In these three countries, there was little evidence of the contestation of timescapes that we outlined above with respect to Denmark and Germany; no student raised any concern about either the length of their degree programme or the pace at which they were being asked to progress. In Ireland and England, while respondents spoke of changes to how time was allocated, noting the increasing prevalence of paid work, there was no evidence of changes to the pace or duration of degrees. Indeed, an Irish government official remarked that both Ireland and the UK had been very effective at getting students through the HE system quickly, ‘without all the coming and going and dropping out you see in other European countries’. In Spain, however, the time required to complete a Bachelor’s degree had been shortened from five to four years in 2007, and then to three years in 2015. 3 The advantages of moving to a shorter Bachelor’s degree were articulated by government officials and business organisations, focusing particularly on the reduction in cost. However, the same policy was critiqued within documents produced by the national students’ union and by the union interviewee. They claimed that the shift to a three-year Bachelor’s degree had devalued the nature of the qualification. Moreover, they asserted that, because the shorter degree was not perceived by employers as equivalent to the longer version, students felt pressure to progress to a Master’s to be able to secure the same kind of jobs that had previously required only a Bachelor’s. In these accounts, we see value being associated with the time taken to complete a qualification, even if the learning outcomes remain constant. Nevertheless, these changes were not remarked on by any of the Spanish students in our sample.

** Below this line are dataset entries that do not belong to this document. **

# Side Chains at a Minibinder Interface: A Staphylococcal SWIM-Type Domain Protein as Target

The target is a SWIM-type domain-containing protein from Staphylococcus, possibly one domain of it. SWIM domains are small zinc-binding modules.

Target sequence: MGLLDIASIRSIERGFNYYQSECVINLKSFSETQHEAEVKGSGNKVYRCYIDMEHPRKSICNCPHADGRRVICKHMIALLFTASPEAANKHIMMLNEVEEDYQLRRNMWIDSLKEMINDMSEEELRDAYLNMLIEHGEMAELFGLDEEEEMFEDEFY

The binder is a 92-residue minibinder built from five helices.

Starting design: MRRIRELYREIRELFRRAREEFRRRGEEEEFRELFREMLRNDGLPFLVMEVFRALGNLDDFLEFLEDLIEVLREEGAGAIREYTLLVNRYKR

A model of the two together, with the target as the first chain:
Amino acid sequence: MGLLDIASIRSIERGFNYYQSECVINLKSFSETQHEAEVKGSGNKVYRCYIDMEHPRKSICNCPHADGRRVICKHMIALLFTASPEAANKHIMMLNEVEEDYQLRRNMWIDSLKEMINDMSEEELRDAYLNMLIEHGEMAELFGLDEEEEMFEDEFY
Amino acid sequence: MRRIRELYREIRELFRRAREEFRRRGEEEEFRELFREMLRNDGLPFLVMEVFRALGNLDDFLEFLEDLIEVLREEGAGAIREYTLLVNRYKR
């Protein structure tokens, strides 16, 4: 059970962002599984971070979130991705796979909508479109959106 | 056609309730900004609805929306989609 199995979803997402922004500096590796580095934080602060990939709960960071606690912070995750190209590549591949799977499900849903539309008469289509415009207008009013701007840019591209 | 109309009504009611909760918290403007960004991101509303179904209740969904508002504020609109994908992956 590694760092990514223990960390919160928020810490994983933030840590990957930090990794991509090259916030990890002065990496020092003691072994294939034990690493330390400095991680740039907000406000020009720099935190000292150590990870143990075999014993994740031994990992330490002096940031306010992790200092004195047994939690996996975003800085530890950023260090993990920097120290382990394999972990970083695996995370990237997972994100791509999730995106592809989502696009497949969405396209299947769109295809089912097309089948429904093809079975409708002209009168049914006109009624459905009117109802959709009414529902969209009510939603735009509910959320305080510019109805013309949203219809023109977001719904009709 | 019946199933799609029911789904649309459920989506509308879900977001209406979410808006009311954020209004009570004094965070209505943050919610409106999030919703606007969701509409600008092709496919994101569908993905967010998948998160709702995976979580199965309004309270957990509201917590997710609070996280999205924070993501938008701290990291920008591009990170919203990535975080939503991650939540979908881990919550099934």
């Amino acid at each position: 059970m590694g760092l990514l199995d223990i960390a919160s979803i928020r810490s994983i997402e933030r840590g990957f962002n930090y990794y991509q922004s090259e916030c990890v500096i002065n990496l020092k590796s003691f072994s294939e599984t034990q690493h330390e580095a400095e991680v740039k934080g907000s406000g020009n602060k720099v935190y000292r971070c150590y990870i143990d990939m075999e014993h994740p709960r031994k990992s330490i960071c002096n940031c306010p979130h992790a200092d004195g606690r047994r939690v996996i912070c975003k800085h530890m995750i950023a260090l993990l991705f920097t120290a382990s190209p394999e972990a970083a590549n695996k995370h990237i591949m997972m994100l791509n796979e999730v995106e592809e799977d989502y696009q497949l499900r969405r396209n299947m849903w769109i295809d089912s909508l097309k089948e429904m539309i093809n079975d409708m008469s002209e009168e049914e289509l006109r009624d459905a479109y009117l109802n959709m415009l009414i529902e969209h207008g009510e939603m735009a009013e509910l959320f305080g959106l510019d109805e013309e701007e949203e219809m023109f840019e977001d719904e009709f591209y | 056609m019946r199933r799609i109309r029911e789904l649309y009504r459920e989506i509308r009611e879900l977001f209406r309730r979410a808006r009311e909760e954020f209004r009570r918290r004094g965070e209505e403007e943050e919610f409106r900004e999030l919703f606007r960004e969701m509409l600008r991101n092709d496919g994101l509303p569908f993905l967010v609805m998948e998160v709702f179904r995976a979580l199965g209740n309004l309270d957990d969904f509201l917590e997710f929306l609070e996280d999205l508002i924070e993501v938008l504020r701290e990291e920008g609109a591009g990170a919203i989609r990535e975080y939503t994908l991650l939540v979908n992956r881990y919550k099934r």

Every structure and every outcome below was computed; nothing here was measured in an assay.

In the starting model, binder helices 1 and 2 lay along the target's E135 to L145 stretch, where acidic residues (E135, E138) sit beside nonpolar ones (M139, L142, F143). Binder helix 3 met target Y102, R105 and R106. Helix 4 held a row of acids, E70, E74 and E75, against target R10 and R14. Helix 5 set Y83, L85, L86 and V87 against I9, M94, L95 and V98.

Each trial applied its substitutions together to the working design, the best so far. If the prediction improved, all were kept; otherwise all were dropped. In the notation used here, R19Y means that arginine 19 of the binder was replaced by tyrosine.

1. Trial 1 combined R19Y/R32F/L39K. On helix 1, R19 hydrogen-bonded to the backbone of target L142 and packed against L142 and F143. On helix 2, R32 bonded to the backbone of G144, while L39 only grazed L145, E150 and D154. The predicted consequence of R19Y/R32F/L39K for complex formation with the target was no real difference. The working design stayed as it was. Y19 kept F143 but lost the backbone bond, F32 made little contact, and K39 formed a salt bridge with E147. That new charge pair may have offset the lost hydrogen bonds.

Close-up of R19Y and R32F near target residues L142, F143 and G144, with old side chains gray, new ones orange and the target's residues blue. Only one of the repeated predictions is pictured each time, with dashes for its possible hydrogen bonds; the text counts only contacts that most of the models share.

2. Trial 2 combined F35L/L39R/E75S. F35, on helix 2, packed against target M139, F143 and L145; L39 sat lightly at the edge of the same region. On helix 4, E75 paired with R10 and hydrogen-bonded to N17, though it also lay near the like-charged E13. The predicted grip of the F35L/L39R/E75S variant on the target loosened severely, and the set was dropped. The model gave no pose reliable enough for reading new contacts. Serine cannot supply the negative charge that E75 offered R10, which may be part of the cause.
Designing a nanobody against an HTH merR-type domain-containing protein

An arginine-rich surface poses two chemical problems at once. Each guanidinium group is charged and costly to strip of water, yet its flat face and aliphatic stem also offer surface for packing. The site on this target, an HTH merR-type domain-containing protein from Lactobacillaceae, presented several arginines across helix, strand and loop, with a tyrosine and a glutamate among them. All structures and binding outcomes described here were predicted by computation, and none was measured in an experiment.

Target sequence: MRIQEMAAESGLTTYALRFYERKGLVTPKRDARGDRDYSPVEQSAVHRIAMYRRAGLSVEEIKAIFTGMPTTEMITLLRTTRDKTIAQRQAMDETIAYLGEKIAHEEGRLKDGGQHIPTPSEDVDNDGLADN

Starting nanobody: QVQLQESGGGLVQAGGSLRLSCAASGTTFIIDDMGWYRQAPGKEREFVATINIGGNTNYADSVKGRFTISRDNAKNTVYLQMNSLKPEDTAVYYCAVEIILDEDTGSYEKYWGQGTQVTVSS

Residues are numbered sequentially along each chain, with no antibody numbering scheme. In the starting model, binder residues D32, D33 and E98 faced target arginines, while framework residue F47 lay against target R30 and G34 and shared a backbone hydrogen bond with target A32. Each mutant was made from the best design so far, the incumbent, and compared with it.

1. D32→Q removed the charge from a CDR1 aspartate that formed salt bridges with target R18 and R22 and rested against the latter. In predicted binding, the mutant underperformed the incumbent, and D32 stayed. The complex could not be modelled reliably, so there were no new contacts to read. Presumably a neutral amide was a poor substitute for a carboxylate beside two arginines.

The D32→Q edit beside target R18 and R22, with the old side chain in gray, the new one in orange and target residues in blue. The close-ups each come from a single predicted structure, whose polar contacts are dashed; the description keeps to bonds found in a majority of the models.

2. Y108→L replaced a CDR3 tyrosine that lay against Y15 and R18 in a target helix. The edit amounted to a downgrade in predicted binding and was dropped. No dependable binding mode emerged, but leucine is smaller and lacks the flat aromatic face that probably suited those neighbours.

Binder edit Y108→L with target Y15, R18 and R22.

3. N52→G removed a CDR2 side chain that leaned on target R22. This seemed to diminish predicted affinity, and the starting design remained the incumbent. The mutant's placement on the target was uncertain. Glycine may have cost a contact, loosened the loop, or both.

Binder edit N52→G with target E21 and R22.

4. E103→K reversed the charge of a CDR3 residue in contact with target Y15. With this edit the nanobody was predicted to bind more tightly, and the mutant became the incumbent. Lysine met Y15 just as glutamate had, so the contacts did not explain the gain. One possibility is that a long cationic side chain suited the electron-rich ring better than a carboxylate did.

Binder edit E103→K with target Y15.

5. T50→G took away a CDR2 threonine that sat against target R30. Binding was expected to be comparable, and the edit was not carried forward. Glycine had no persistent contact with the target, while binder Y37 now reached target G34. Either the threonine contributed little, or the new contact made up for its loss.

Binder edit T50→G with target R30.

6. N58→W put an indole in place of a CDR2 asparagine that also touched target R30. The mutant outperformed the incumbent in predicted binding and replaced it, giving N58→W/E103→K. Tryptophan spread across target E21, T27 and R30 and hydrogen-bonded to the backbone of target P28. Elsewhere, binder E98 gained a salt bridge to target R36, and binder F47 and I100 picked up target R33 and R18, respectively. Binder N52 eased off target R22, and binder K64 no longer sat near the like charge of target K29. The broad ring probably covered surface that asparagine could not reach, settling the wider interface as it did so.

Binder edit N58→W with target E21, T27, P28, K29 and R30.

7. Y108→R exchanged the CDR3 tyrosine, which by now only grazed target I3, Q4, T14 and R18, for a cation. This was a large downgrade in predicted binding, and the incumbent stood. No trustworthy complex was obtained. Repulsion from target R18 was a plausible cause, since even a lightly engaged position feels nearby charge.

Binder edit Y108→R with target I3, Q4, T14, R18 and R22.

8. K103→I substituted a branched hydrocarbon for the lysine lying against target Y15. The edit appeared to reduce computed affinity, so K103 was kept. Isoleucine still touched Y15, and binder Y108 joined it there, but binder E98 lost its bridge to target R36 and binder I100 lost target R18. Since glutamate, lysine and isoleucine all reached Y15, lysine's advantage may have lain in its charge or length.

As we have shown elsewhere (Jayadeva et al., 2020), they were much more anxious about what they perceived to be the poor links between university and the labour market and, for some, the quality of their HE. Time was not a key concern for them, other than when the time that they believed should have been available for study was encroached upon by the demands of paid work.
Limited and Loosely Bounded Student Timescapes (Poland)
In Poland, as in the other five nations, students indicated that they considered ‘university time’ distinctive. This was explained in different ways, although comments typically related to the allocation of time on a day-to-day basis (as in Ireland, England and Spain) rather than the overall duration and pace of their degree (as was evident in Denmark and Germany). Students spoke, for example, about time ‘flying by’ (Polish HEI1) when one was studying alone with often nothing tangible to show for it, and about the new freedom university offered to decide how time was spent. Several talked about how they had learnt to become more responsible in the way they allocated their time over the course of their degree, with relatively less time spent partying: Participant 1: At first, there was this syndrome of loosening the leash; without our parents’ control, we do what we want. But now I am a bit bored by that . . . . Participant 2: Yeah, it was similar for me. The first year was about letting off steam, but after my first year I started to work in my free time and in the second year I have started to work regularly and now there is even more responsibility. (Polish HEI1)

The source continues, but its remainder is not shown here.